Unwanted on-target effects and off-target effects

One of the primary challenges with miRNA treatment is the off-target effects of the miRNAs after they are transported in the cytoplasm and are released from the endosomes. miRNAs are made to particularly target certain pathways via faulty hybridization with the 3’ UTRs, but they might silence the other genes unintentionally. The off-target gene-silencing could result in toxicity and a reduction in the therapeutic efficacy. Besides, the potential of a single miRNA that could target several mRNAs warrants critical consideration since it suggests the risk of unforeseeable side effects.
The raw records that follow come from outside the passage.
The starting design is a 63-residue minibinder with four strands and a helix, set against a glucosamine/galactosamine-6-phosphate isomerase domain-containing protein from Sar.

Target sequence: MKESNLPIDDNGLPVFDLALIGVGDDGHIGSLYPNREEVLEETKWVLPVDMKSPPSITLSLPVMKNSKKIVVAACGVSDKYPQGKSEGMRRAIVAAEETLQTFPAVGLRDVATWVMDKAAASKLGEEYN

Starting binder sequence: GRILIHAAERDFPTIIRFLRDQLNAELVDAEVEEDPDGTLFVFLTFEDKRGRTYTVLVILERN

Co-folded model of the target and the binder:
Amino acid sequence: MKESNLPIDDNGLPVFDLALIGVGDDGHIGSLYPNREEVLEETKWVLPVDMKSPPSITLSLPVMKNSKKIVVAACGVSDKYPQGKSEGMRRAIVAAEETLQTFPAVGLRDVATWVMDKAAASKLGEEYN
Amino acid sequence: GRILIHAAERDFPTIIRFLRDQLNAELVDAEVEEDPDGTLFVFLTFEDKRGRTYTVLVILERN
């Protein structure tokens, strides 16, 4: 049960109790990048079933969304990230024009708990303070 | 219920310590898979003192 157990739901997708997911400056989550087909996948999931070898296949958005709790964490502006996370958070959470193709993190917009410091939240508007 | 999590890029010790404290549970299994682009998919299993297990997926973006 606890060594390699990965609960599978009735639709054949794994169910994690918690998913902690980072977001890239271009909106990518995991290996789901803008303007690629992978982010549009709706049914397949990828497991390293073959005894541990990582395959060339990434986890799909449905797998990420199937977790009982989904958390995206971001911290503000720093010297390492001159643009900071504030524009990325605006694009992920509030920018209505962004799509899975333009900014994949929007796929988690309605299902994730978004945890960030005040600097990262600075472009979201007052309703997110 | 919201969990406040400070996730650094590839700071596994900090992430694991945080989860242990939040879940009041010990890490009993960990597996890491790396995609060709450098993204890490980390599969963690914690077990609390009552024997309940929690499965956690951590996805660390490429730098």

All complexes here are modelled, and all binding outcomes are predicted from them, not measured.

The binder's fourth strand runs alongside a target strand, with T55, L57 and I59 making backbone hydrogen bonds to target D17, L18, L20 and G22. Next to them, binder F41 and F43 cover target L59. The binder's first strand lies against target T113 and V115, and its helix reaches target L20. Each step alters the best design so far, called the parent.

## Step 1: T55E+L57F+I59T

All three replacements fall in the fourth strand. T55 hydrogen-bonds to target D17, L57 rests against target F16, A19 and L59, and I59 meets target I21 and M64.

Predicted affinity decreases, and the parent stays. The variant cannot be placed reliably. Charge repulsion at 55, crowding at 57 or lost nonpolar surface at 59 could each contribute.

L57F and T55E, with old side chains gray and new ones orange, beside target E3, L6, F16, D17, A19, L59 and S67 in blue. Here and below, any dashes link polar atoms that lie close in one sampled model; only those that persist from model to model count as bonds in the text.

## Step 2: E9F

Moreover, even if a single miRNA is targeted adequately, undesired on-target effects may occur [148]. To solve such a barrier, one of the strategies is the utilization of modest dosages of coupled miRNAs that influence the expressions of the same targeted genes synergistically [149]. The co-transfections of the miR-15a/16 and miR-34a, for example, resulted in enhanced cell-cycle arrest in the NSCLC because of the fact that miR-15a and miR-16 selectively downregulate the CCNE1 and the CCND3, respectively. Such kind of gene-regulation has a complimentary impact towards the miR-34-mediated cell-cycle regulations [150].

miRNAs have the ability to trigger the immune system

The host system may see double-stranded RNAs as pathogens, and the innate immune system may identify those and gets activated. Such as, like other forms of nucleic acids, systemic miRNA administration could trigger the innate immune system, resulting in undesirable and major toxic side effects. Through Toll-like receptors (TLRs), systemic injection of miRNA duplexes can activate the release of inflammatory cytokines and type I interferons (IFNs). Single or double-stranded RNAs could activate TLRs3, 7, and 8 to promote adaptive and innate immune responses. TLRs detect double-stranded RNA molecules in the cellular endosomes and lysosomes, triggering the IFNs pathway as well as cytokines synthesis [151]. Scientists have been currently researching immunological responses to miRNAs, but it appears that the chemical alterations also diminish immune system recognition [122]. The reaction of the immune system towards the delivery vehicles which are highly positively charged, which could also be toxic and might activate the immune system is also of great importance. Interactions with the immune systems are unavoidable when nanoparticles enter into the body. Furthermore, the surface modifications, size, hydrophobicity, and shape of the nanoparticles all have an influence on their interactions with the immune system [152]. As a result, both the miRNAs and the delivery system must be investigated. Reduced dose and hence presumably reduced immune responses will be possible if the carrier is targeted to certain organs [153].